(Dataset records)
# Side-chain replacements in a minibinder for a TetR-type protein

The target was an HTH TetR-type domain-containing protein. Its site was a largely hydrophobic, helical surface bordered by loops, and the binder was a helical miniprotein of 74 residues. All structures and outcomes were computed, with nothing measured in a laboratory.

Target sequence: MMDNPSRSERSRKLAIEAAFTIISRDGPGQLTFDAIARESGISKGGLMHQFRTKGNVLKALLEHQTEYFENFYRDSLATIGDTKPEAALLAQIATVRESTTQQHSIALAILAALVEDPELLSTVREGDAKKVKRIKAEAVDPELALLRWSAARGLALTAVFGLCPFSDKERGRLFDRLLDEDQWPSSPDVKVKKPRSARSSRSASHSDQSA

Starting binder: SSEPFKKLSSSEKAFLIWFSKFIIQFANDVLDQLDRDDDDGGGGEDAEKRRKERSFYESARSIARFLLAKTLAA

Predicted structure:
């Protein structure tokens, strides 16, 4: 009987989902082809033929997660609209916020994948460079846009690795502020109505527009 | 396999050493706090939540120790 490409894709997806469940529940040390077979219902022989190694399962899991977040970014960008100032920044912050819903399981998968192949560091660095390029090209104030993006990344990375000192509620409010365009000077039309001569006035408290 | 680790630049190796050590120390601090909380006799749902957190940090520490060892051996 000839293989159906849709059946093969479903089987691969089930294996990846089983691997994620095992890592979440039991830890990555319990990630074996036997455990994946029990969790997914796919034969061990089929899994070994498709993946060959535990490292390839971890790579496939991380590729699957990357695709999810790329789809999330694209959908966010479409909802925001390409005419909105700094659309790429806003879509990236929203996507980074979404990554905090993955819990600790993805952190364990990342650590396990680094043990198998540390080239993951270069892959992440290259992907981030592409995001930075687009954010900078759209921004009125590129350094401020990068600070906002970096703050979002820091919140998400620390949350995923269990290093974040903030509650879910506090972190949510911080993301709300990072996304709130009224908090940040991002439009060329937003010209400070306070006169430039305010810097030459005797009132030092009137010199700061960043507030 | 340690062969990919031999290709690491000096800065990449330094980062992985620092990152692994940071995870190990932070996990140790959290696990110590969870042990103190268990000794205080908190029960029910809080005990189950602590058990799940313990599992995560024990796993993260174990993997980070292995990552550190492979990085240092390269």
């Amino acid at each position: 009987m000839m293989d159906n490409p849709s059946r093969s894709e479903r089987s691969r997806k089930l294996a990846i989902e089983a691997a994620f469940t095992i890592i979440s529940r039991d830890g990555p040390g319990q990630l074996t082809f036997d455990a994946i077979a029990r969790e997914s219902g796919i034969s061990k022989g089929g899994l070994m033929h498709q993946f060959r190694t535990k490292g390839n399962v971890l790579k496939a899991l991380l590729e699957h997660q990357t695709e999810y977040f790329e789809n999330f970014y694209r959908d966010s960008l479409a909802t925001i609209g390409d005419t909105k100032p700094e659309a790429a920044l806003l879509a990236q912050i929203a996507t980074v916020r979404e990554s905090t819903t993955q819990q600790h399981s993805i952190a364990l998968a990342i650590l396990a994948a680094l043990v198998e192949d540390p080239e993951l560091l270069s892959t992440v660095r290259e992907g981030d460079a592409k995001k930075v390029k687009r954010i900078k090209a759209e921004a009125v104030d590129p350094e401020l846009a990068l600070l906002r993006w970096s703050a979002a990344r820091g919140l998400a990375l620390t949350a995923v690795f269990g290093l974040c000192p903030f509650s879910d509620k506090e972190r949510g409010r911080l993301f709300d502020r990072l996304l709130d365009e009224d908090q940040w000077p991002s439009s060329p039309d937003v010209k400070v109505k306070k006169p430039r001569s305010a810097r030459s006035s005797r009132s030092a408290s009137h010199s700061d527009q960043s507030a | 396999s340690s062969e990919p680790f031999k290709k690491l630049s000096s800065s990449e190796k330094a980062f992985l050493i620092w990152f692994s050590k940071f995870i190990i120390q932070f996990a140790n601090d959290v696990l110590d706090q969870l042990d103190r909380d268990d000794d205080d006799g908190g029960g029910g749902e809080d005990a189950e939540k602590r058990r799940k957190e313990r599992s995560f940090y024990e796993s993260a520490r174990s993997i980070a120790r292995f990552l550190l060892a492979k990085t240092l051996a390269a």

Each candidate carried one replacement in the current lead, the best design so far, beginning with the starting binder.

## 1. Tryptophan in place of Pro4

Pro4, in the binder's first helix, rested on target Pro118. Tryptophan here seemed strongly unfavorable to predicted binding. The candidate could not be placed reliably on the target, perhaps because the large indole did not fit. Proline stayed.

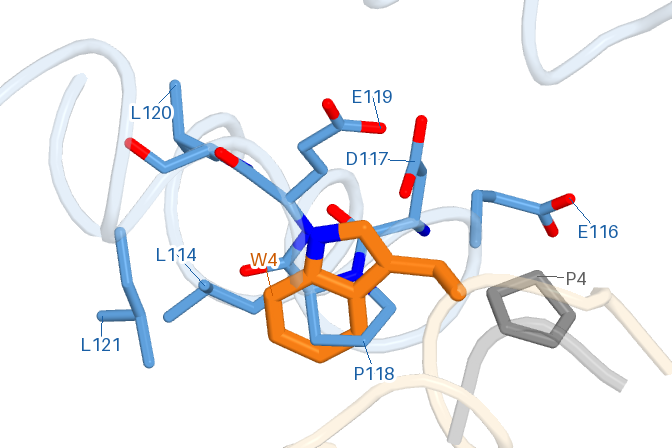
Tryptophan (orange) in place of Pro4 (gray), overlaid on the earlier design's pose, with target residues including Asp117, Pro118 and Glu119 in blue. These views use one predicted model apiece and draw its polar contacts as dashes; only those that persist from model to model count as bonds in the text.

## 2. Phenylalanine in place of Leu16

◆ **Aim of the task**: Restate the entries word for word, though any image they contain should not appear.

◆ **Solution**:
# Side-chain replacements in a minibinder for a TetR-type protein

The target was an HTH TetR-type domain-containing protein. Its site was a largely hydrophobic, helical surface bordered by loops, and the binder was a helical miniprotein of 74 residues. All structures and outcomes were computed, with nothing measured in a laboratory.

Target sequence: MMDNPSRSERSRKLAIEAAFTIISRDGPGQLTFDAIARESGISKGGLMHQFRTKGNVLKALLEHQTEYFENFYRDSLATIGDTKPEAALLAQIATVRESTTQQHSIALAILAALVEDPELLSTVREGDAKKVKRIKAEAVDPELALLRWSAARGLALTAVFGLCPFSDKERGRLFDRLLDEDQWPSSPDVKVKKPRSARSSRSASHSDQSA

Starting binder: SSEPFKKLSSSEKAFLIWFSKFIIQFANDVLDQLDRDDDDGGGGEDAEKRRKERSFYESARSIARFLLAKTLAA

Predicted structure:
């Protein structure tokens, strides 16, 4: 009987989902082809033929997660609209916020994948460079846009690795502020109505527009 | 396999050493706090939540120790 490409894709997806469940529940040390077979219902022989190694399962899991977040970014960008100032920044912050819903399981998968192949560091660095390029090209104030993006990344990375000192509620409010365009000077039309001569006035408290 | 680790630049190796050590120390601090909380006799749902957190940090520490060892051996 000839293989159906849709059946093969479903089987691969089930294996990846089983691997994620095992890592979440039991830890990555319990990630074996036997455990994946029990969790997914796919034969061990089929899994070994498709993946060959535990490292390839971890790579496939991380590729699957990357695709999810790329789809999330694209959908966010479409909802925001390409005419909105700094659309790429806003879509990236929203996507980074979404990554905090993955819990600790993805952190364990990342650590396990680094043990198998540390080239993951270069892959992440290259992907981030592409995001930075687009954010900078759209921004009125590129350094401020990068600070906002970096703050979002820091919140998400620390949350995923269990290093974040903030509650879910506090972190949510911080993301709300990072996304709130009224908090940040991002439009060329937003010209400070306070006169430039305010810097030459005797009132030092009137010199700061960043507030 | 340690062969990919031999290709690491000096800065990449330094980062992985620092990152692994940071995870190990932070996990140790959290696990110590969870042990103190268990000794205080908190029960029910809080005990189950602590058990799940313990599992995560024990796993993260174990993997980070292995990552550190492979990085240092390269």
């Amino acid at each position: 009987m000839m293989d159906n490409p849709s059946r093969s894709e479903r089987s691969r997806k089930l294996a990846i989902e089983a691997a994620f469940t095992i890592i979440s529940r039991d830890g990555p040390g319990q990630l074996t082809f036997d455990a994946i077979a029990r969790e997914s219902g796919i034969s061990k022989g089929g899994l070994m033929h498709q993946f060959r190694t535990k490292g390839n399962v971890l790579k496939a899991l991380l590729e699957h997660q990357t695709e999810y977040f790329e789809n999330f970014y694209r959908d966010s960008l479409a909802t925001i609209g390409d005419t909105k100032p700094e659309a790429a920044l806003l879509a990236q912050i929203a996507t980074v916020r979404e990554s905090t819903t993955q819990q600790h399981s993805i952190a364990l998968a990342i650590l396990a994948a680094l043990v198998e192949d540390p080239e993951l560091l270069s892959t992440v660095r290259e992907g981030d460079a592409k995001k930075v390029k687009r954010i900078k090209a759209e921004a009125v104030d590129p350094e401020l846009a990068l600070l906002r993006w970096s703050a979002a990344r820091g919140l998400a990375l620390t949350a995923v690795f269990g290093l974040c000192p903030f509650s879910d509620k506090e972190r949510g409010r911080l993301f709300d502020r990072l996304l709130d365009e009224d908090q940040w000077p991002s439009s060329p039309d937003v010209k400070v109505k306070k006169p430039r001569s305010a810097r030459s006035s005797r009132s030092a408290s009137h010199s700061d527009q960043s507030a | 396999s340690s062969e990919p680790f031999k290709k690491l630049s000096s800065s990449e190796k330094a980062f992985l050493i620092w990152f692994s050590k940071f995870i190990i120390q932070f996990a140790n601090d959290v696990l110590d706090q969870l042990d103190r909380d268990d000794d205080d006799g908190g029960g029910g749902e809080d005990a189950e939540k602590r058990r799940k957190e313990r599992s995560f940090y024990e796993s993260a520490r174990s993997i980070a120790r292995f990552l550190l060892a492979k990085t240092l051996a390269a």

Each candidate carried one replacement in the current lead, the best design so far, beginning with the starting binder.

## 1. Tryptophan in place of Pro4

Pro4, in the binder's first helix, rested on target Pro118. Tryptophan here seemed strongly unfavorable to predicted binding. The candidate could not be placed reliably on the target, perhaps because the large indole did not fit. Proline stayed.

Tryptophan (orange) in place of Pro4 (gray), overlaid on the earlier design's pose, with target residues including Asp117, Pro118 and Glu119 in blue. These views use one predicted model apiece and draw its polar contacts as dashes; only those that persist from model to model count as bonds in the text.

## 2. Phenylalanine in place of Leu16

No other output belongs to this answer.